(Work to complete): Copy out nothing but the line containing "Glutamine only brushes" and the lines that follow it to the end of the entries, exactly as they stand.

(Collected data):

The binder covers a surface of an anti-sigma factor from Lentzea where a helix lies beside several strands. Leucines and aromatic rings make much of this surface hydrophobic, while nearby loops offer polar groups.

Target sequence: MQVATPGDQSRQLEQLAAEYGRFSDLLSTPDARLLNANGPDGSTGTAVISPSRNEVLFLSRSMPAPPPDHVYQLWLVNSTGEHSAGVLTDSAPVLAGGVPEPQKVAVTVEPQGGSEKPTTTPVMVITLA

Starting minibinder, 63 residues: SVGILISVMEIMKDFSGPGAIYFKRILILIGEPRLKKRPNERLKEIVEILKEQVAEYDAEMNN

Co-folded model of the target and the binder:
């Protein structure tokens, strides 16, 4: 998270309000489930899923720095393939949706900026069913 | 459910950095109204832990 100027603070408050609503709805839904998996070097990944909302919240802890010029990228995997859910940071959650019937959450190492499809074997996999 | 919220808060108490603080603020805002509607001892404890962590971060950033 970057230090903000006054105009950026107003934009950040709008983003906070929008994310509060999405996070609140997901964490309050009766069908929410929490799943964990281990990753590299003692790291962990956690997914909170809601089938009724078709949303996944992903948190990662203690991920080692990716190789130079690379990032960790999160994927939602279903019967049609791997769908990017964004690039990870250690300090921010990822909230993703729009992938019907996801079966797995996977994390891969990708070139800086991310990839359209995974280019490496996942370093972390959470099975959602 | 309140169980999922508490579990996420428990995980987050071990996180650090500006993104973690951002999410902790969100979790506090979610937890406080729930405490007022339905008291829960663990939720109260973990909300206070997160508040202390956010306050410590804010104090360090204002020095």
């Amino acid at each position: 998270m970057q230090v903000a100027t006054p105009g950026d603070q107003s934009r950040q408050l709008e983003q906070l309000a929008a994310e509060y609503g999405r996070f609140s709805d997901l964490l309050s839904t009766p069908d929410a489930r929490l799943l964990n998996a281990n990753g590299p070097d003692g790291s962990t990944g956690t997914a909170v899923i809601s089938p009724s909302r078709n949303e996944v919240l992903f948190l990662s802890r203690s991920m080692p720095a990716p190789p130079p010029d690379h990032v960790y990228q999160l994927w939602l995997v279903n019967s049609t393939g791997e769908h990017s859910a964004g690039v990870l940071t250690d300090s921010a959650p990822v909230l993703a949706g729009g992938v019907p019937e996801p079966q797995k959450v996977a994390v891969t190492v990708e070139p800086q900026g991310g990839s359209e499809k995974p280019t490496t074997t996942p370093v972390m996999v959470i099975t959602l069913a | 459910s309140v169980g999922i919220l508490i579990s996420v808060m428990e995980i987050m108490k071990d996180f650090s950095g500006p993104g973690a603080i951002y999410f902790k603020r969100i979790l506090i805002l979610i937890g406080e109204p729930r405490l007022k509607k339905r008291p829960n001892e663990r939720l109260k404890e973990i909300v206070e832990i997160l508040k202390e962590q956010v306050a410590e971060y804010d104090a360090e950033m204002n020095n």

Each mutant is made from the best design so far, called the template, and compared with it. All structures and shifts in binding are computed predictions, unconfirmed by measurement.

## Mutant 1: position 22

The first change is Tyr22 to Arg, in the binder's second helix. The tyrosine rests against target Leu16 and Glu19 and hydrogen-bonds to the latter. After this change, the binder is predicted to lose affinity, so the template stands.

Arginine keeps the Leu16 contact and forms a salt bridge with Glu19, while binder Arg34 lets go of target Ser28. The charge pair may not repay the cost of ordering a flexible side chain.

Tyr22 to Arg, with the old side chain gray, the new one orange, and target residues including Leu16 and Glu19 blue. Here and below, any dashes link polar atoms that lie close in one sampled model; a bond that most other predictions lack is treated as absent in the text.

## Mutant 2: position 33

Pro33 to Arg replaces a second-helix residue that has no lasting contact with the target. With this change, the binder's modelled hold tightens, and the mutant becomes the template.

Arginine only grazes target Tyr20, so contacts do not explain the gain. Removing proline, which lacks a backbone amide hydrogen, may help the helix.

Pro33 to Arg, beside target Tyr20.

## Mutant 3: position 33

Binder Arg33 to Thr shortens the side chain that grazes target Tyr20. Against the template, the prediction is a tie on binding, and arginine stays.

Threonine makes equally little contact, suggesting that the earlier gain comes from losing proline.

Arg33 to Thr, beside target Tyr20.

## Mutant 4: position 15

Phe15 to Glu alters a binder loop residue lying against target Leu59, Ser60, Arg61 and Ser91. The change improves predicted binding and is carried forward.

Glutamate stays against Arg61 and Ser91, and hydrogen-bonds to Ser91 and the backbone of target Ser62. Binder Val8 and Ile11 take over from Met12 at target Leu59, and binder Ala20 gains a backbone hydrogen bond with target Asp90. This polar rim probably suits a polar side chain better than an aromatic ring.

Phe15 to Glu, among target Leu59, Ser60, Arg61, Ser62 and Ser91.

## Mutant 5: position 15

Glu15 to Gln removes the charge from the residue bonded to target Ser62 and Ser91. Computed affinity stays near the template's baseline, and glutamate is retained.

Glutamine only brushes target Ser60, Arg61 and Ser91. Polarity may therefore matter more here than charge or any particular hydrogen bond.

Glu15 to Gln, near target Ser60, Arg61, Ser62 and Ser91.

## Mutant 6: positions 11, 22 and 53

(Answer to this problem):
Glutamine only brushes target Ser60, Arg61 and Ser91. Polarity may therefore matter more here than charge or any particular hydrogen bond.

Glu15 to Gln, near target Ser60, Arg61, Ser62 and Ser91.

## Mutant 6: positions 11, 22 and 53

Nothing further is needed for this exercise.